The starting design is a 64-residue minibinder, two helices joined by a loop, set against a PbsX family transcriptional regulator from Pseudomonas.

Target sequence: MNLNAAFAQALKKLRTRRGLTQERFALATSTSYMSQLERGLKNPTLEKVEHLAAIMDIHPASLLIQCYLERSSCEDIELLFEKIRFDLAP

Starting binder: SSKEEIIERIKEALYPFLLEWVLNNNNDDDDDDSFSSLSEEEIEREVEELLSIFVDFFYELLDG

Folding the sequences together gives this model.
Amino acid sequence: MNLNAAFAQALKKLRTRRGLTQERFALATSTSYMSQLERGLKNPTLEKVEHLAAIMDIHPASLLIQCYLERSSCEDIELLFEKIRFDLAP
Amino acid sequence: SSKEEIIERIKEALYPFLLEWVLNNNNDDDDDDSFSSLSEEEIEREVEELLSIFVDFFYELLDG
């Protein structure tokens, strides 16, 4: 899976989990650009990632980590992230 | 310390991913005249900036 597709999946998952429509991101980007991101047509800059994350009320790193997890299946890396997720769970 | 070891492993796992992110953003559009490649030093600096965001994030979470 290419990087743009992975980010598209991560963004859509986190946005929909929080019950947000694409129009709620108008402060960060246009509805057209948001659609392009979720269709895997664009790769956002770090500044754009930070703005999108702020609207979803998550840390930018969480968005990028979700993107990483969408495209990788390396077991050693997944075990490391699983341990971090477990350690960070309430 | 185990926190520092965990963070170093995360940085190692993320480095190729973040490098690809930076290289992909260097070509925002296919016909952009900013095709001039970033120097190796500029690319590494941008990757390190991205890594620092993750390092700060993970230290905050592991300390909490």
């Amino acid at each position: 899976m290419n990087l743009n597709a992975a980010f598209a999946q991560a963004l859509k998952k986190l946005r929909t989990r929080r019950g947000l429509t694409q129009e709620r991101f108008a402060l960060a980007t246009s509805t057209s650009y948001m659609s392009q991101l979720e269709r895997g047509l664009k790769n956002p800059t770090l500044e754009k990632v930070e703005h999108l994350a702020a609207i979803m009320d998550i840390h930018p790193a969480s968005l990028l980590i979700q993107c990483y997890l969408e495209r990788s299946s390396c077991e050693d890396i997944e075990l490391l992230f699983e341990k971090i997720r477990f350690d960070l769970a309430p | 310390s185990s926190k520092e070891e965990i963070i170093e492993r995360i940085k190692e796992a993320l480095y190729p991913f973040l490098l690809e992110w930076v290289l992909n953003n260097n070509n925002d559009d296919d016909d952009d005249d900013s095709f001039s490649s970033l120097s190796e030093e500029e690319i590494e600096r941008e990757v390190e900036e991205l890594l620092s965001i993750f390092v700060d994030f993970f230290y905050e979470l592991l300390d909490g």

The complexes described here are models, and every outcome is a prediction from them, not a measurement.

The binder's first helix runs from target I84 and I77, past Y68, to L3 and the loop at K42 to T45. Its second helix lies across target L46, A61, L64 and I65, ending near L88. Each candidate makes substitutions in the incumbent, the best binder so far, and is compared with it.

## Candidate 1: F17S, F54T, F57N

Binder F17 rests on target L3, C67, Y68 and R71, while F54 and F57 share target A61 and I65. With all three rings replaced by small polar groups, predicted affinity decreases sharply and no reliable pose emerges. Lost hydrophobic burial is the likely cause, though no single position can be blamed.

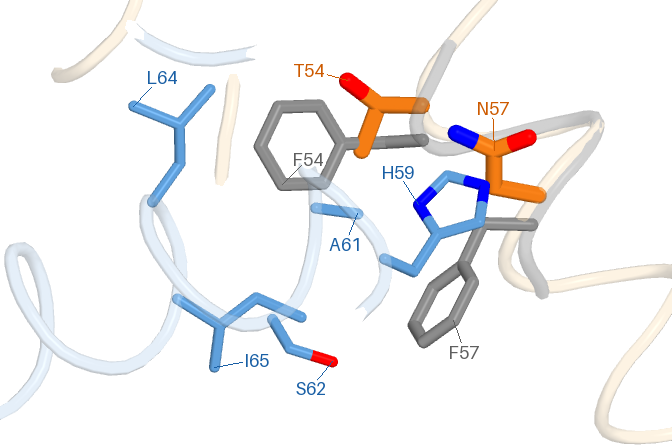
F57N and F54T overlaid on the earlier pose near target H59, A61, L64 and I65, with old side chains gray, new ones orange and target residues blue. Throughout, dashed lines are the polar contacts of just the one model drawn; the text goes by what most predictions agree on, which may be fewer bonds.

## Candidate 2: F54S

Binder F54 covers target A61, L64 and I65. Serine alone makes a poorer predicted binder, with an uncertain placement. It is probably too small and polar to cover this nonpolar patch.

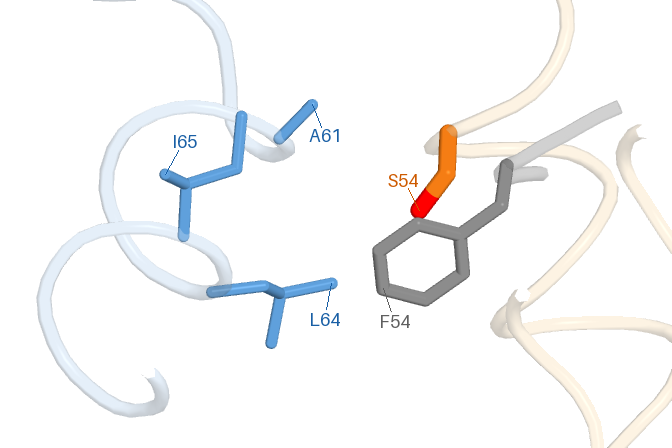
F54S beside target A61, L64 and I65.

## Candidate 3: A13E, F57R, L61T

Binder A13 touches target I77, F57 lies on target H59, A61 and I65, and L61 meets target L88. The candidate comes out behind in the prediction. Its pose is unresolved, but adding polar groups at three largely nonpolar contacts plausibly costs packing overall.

• TASK OBJECTIVE: In the records above, locate the line containing "F57N and F54T", then copy exactly that line and every line after it through the end, omitting pictures.

• REPLY:
F57N and F54T overlaid on the earlier pose near target H59, A61, L64 and I65, with old side chains gray, new ones orange and target residues blue. Throughout, dashed lines are the polar contacts of just the one model drawn; the text goes by what most predictions agree on, which may be fewer bonds.

## Candidate 2: F54S

Binder F54 covers target A61, L64 and I65. Serine alone makes a poorer predicted binder, with an uncertain placement. It is probably too small and polar to cover this nonpolar patch.

F54S beside target A61, L64 and I65.

## Candidate 3: A13E, F57R, L61T

Binder A13 touches target I77, F57 lies on target H59, A61 and I65, and L61 meets target L88. The candidate comes out behind in the prediction. Its pose is unresolved, but adding polar groups at three largely nonpolar contacts plausibly costs packing overall.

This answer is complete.